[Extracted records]

==*==

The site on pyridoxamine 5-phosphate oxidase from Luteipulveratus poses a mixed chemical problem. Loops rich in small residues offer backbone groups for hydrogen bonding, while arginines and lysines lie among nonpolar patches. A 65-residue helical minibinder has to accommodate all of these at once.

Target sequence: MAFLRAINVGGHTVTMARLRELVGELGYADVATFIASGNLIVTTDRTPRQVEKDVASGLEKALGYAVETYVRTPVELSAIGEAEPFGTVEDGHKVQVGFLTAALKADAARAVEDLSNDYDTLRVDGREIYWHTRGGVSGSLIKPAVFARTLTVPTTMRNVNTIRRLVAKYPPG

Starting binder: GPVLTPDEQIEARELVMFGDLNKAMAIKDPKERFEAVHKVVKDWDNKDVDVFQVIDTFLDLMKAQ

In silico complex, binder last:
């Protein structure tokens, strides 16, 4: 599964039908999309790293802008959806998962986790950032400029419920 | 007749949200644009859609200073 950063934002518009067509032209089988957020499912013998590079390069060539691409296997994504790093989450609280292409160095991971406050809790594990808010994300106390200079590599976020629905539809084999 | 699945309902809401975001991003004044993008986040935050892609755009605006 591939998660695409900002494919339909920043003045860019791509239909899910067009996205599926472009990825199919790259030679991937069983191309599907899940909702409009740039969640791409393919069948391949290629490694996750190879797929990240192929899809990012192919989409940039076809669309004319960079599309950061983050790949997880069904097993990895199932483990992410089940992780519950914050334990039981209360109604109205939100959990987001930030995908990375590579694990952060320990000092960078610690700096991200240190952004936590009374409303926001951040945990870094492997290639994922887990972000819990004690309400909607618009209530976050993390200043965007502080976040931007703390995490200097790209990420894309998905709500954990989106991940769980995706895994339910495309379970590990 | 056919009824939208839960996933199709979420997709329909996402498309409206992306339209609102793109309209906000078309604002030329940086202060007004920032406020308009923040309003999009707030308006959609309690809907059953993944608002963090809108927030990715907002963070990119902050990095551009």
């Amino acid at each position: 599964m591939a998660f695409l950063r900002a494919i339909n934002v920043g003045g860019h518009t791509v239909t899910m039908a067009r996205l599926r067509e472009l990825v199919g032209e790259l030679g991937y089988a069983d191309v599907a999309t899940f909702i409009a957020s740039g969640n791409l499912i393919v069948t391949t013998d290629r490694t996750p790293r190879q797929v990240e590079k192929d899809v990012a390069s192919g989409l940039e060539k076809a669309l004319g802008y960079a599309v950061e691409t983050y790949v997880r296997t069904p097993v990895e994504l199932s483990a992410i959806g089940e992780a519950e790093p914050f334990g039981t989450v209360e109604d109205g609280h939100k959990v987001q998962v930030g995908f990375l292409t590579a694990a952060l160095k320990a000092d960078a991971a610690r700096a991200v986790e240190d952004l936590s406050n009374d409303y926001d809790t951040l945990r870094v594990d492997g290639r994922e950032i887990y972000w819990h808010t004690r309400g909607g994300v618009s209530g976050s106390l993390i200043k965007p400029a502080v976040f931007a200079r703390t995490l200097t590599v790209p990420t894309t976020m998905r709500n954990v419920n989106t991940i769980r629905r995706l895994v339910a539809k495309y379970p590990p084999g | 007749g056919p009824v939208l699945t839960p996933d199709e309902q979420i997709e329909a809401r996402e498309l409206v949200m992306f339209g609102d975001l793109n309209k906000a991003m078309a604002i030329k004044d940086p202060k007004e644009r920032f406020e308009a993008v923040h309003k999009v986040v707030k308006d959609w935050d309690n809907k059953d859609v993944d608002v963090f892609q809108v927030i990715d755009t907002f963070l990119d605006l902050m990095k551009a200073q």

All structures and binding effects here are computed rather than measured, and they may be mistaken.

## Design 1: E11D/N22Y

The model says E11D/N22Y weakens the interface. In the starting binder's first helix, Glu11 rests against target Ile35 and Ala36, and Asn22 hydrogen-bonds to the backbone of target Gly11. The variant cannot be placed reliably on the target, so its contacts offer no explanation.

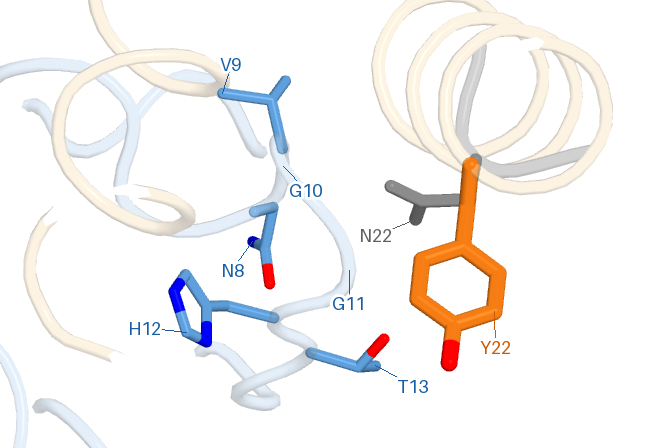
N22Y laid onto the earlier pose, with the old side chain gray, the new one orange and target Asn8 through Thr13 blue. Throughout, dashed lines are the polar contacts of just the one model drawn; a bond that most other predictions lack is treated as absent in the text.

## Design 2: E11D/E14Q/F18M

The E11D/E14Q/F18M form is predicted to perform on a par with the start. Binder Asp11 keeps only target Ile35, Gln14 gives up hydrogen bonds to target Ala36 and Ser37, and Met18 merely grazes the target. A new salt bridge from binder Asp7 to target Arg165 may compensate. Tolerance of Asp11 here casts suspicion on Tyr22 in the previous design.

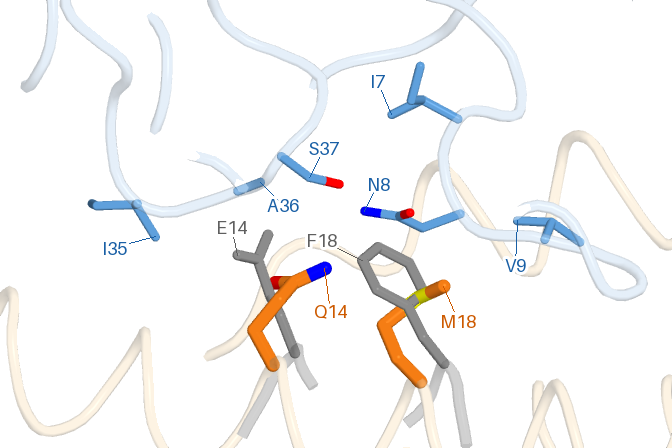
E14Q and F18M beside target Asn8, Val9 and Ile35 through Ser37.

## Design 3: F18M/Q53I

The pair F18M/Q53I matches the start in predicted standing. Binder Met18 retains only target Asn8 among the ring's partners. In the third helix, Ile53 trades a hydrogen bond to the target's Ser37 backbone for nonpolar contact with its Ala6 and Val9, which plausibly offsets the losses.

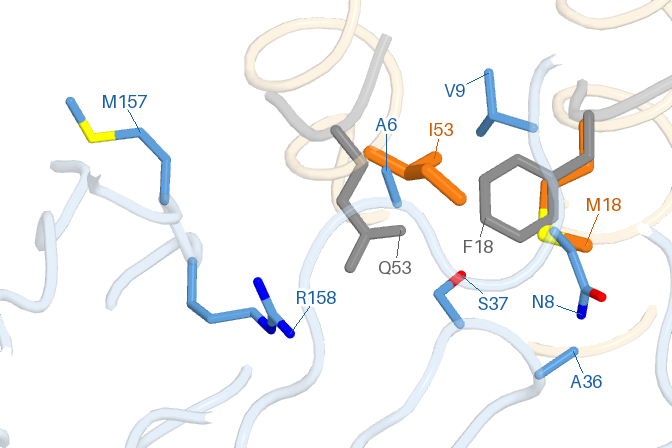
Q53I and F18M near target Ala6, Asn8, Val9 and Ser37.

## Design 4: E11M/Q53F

==*==

Copy every line above that holds the word "through".

**EXERCISE OUTPUT:**
N22Y laid onto the earlier pose, with the old side chain gray, the new one orange and target Asn8 through Thr13 blue. Throughout, dashed lines are the polar contacts of just the one model drawn; a bond that most other predictions lack is treated as absent in the text.
E14Q and F18M beside target Asn8, Val9 and Ile35 through Ser37.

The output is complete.